El rey saludó quitándose el sombrero.

—Buenos días, Friedrich —dijo con su tono más jovial—. Buenos días, Marta.

El príncipe Friedrich respondió con un gruñido, pero la princesa hizo una reverencia y el rey, con un gracioso movimiento, sorprendente en un hombre de su corpulencia, se llevó la mano de ella a los labios.

—Hace un hermoso día —dijo—, digno de una belleza como usted.

La princesa sonrió y durante un momento, su rostro se alegró.

—Su Majestad siempre me dice cosas amables.

Su voz era suave y musical y el rey añadió:

—Déjeme presentarle a un encantador inglés que acaba de llegar. Le había prometido a Lord Arkley que en Marienbad encontraría a las mujeres más hermosas del mundo y ¡aquí está usted!
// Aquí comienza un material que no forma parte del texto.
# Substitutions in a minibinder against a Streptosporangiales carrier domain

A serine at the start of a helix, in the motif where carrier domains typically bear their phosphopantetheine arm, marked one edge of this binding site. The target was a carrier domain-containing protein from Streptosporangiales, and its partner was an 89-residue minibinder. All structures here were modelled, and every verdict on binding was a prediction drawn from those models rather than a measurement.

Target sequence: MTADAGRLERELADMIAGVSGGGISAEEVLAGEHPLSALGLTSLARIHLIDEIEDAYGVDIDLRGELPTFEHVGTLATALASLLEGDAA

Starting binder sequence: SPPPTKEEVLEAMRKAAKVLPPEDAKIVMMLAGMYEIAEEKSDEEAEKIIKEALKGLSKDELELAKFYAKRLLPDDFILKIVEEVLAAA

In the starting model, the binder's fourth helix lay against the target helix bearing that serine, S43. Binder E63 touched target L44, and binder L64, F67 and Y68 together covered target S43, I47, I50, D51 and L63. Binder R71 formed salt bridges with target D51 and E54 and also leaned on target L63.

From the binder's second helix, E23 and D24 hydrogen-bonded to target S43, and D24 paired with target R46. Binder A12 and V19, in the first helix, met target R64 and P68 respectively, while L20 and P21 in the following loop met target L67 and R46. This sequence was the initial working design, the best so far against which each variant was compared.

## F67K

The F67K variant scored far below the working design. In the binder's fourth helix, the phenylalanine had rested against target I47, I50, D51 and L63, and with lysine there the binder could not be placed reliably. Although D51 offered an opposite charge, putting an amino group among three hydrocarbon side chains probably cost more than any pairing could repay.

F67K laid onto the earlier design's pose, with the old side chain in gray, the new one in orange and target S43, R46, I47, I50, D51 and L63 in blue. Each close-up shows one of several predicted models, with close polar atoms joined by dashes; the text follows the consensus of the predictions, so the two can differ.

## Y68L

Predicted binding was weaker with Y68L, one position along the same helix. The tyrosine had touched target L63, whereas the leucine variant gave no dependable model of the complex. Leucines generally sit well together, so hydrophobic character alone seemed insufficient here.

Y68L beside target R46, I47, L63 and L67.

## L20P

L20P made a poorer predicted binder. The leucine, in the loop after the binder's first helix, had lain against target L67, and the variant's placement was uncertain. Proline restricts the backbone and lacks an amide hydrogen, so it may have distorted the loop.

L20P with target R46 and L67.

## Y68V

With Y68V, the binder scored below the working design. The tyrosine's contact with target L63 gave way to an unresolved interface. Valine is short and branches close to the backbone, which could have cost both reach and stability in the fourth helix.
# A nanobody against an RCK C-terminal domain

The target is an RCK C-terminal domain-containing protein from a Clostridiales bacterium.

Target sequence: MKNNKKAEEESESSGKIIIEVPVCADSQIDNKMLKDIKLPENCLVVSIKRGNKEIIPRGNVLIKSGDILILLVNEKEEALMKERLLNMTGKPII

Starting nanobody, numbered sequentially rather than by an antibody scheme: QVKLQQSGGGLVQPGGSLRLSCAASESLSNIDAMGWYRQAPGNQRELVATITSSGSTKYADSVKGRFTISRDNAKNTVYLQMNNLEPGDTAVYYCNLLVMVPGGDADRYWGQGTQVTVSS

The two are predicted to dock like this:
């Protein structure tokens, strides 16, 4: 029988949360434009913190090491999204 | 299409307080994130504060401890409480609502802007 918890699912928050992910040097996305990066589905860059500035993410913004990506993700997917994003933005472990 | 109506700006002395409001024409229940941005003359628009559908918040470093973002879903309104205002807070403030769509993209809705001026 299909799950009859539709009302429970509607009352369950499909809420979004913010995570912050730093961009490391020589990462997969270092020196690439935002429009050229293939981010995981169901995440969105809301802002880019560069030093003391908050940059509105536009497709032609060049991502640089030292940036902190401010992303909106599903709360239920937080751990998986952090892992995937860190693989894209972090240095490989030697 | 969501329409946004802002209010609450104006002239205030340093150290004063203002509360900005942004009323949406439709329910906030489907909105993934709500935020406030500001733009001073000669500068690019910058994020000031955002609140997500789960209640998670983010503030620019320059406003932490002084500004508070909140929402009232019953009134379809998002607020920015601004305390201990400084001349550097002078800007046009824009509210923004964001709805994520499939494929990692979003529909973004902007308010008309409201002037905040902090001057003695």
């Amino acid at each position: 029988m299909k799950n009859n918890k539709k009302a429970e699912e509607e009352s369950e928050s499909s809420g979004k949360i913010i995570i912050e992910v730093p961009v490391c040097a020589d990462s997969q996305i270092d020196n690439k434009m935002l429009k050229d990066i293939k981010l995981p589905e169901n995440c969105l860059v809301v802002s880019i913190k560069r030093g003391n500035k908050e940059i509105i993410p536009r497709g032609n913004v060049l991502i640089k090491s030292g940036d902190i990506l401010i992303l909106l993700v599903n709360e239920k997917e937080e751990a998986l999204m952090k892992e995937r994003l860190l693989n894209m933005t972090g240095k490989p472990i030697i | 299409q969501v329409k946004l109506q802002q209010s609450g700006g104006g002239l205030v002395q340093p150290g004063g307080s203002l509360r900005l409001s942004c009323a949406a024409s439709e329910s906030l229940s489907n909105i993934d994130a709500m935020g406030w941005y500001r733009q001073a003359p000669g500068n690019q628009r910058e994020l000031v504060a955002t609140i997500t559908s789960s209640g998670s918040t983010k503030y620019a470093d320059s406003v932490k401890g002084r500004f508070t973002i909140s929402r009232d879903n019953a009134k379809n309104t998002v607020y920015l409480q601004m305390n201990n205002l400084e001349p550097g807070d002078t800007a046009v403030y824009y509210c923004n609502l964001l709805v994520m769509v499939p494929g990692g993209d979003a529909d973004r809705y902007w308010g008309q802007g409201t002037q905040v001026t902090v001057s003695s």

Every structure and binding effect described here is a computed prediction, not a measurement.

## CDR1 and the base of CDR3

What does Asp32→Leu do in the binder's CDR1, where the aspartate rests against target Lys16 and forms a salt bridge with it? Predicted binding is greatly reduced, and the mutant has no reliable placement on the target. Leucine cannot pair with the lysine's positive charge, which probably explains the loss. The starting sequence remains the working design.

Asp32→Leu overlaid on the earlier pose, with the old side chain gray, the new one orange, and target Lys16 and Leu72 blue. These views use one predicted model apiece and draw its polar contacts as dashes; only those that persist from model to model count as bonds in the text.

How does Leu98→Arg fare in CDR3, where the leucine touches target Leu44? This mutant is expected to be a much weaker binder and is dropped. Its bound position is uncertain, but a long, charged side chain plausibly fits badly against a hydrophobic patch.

La princesa le dirigió una tímida mirada a Lord Arkley y el rey añadió, poniendo una mano sobre el hombro del príncipe Friedrich.

—Supongo que conoce a Arkley, Friedrich.

Lord Arkley había saludado a la princesa con una inclinación de cabeza y ahora dijo, dirigiéndose al príncipe:

Estuve en Wilzenstein hace algunos años, señor, y fue usted muy bondadoso conmigo. Recuerdo que tuvimos una estupenda cacería de venados.

—Lo recuerdo bien —dijo el príncipe Friedrich en tono áspero—. Pero como podrá ver, las partidas de caza se han acabado.

—Sólo puedo ofrecerle a su alteza mi más profunda simpatía —dijo Lord Arkley en voz baja.

El rey estaba hablando animadamente con la princesa y Lord Arkley comprendió que encontraba aburrida la amargada actitud del príncipe.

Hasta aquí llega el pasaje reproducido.